Home / Spring 2016 / 2016-04-13 / Same-sex couples still facing discrimination

Same-sex couples still facing discrimination

Long Beach, Calif., mayor Robert Garcia, right, the city's first openly gay mayor, prepares to raise a Rainbow Pride Flag over the Civic Plaza in response to a U.S. Supreme Court ruling legalizing same-sex marriage on Friday, June 26, 2015. (Rick Loomis/Los Angeles Times/TNS)

Written by Geneva Crooks, Staff Writer

With the legalization of same sex marriage, 2015 was an eventful year, especially for those in the LGBT community. The world went into a frenzy when it was announced that no matter your sexual preference, you could get married in the United States. Many people welcomed this change with open arms, while others fumed with hatred and disgust.
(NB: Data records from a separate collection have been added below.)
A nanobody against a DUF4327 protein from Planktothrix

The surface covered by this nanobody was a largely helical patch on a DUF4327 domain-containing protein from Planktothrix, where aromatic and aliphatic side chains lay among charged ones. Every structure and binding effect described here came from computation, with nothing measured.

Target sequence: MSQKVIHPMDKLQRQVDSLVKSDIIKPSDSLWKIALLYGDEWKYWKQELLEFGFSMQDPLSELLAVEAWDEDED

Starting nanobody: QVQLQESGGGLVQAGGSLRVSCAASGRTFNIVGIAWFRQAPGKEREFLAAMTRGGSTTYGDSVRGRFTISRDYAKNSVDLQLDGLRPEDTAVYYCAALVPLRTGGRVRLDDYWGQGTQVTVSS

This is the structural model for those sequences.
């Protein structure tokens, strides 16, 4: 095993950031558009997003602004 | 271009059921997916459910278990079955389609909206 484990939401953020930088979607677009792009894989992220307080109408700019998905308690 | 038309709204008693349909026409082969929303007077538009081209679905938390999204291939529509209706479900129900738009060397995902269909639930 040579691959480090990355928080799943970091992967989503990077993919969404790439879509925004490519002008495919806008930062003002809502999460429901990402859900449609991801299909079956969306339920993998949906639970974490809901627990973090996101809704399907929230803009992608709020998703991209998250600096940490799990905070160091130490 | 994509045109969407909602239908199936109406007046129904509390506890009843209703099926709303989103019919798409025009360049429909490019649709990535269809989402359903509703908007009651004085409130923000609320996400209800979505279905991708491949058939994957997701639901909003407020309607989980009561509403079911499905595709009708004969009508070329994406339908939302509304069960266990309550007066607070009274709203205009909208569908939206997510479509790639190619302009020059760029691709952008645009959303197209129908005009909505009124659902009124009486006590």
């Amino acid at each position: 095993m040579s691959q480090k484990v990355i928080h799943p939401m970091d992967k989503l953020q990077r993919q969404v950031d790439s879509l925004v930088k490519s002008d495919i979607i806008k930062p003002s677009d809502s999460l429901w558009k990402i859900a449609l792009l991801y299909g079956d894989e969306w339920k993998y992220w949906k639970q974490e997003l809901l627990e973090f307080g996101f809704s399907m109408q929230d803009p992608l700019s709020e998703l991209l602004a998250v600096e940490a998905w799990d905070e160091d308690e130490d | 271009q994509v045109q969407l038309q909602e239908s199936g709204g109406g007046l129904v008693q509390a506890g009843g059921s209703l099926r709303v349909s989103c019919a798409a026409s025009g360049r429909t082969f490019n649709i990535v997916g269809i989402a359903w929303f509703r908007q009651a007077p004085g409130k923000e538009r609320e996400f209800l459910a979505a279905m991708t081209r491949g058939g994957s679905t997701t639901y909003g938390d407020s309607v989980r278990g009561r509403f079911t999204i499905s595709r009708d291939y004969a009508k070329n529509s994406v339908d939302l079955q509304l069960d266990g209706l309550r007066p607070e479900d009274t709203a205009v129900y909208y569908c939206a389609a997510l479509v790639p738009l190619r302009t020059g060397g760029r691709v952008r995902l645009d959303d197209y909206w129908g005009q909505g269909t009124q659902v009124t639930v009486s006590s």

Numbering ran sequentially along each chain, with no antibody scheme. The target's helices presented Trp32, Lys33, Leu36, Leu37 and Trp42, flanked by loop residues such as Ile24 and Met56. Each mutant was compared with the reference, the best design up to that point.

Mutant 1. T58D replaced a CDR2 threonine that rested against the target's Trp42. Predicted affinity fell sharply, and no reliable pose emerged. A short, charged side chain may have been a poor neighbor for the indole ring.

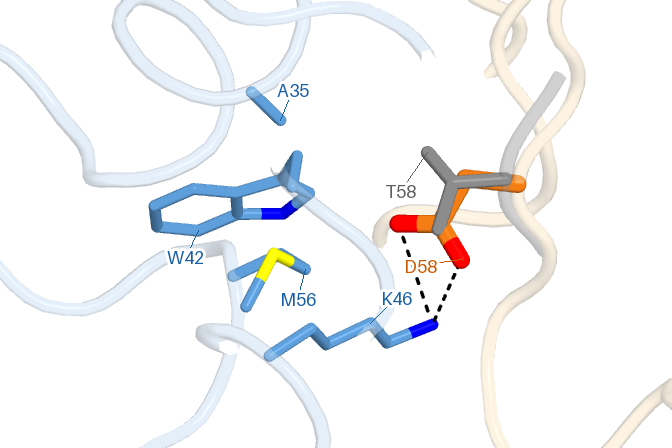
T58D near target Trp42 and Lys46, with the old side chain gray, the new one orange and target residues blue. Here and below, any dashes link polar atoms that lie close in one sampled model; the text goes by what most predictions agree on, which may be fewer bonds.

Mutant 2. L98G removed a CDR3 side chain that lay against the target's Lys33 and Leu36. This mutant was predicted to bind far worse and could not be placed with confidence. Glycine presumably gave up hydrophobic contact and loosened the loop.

Sadly, although there are many laws in place to protect those of the LGBT community, many members are still being discriminated against.

With the arrival of wedding season, in some states, it is legal for wedding vendors to deny same-sex couples the venue because of their sexual orientation. This is a huge deal because getting married is something people dream about and plan for months, even years. Imagine planning an entire wedding at your second option venue because your first discriminated against you and your future spouse.

Gay couples also can be denied the right to adopt children. According to Cosmopolitan, there are no federal standards that keep states from discriminating against LGBT people when it comes to the process of adopting a child. So, this means people can dream of one day adopting a baby and be denied in the state they live in simply because a judge or a social worker doesn’t like the idea of a child having same-sex parents.

For many, college is a part of coming of age. Many of the most prestigious colleges in the United States are Christian. At a Christian college, same-sex couples are in danger of being kicked out simply for being affectionate with one another.

According to Cosmopolitan, several Baptist colleges in the United States have actual clauses in their handbook against gay students being affectionate towards each other. Imagine being homosexual and opening up your student handbook and seeing that.

Regardless of the order in which they come, they are basic human rights: the right to marry, the right to an education, and the right to bear children. But in 2016, although we’ve come so far, we still have a long way to go.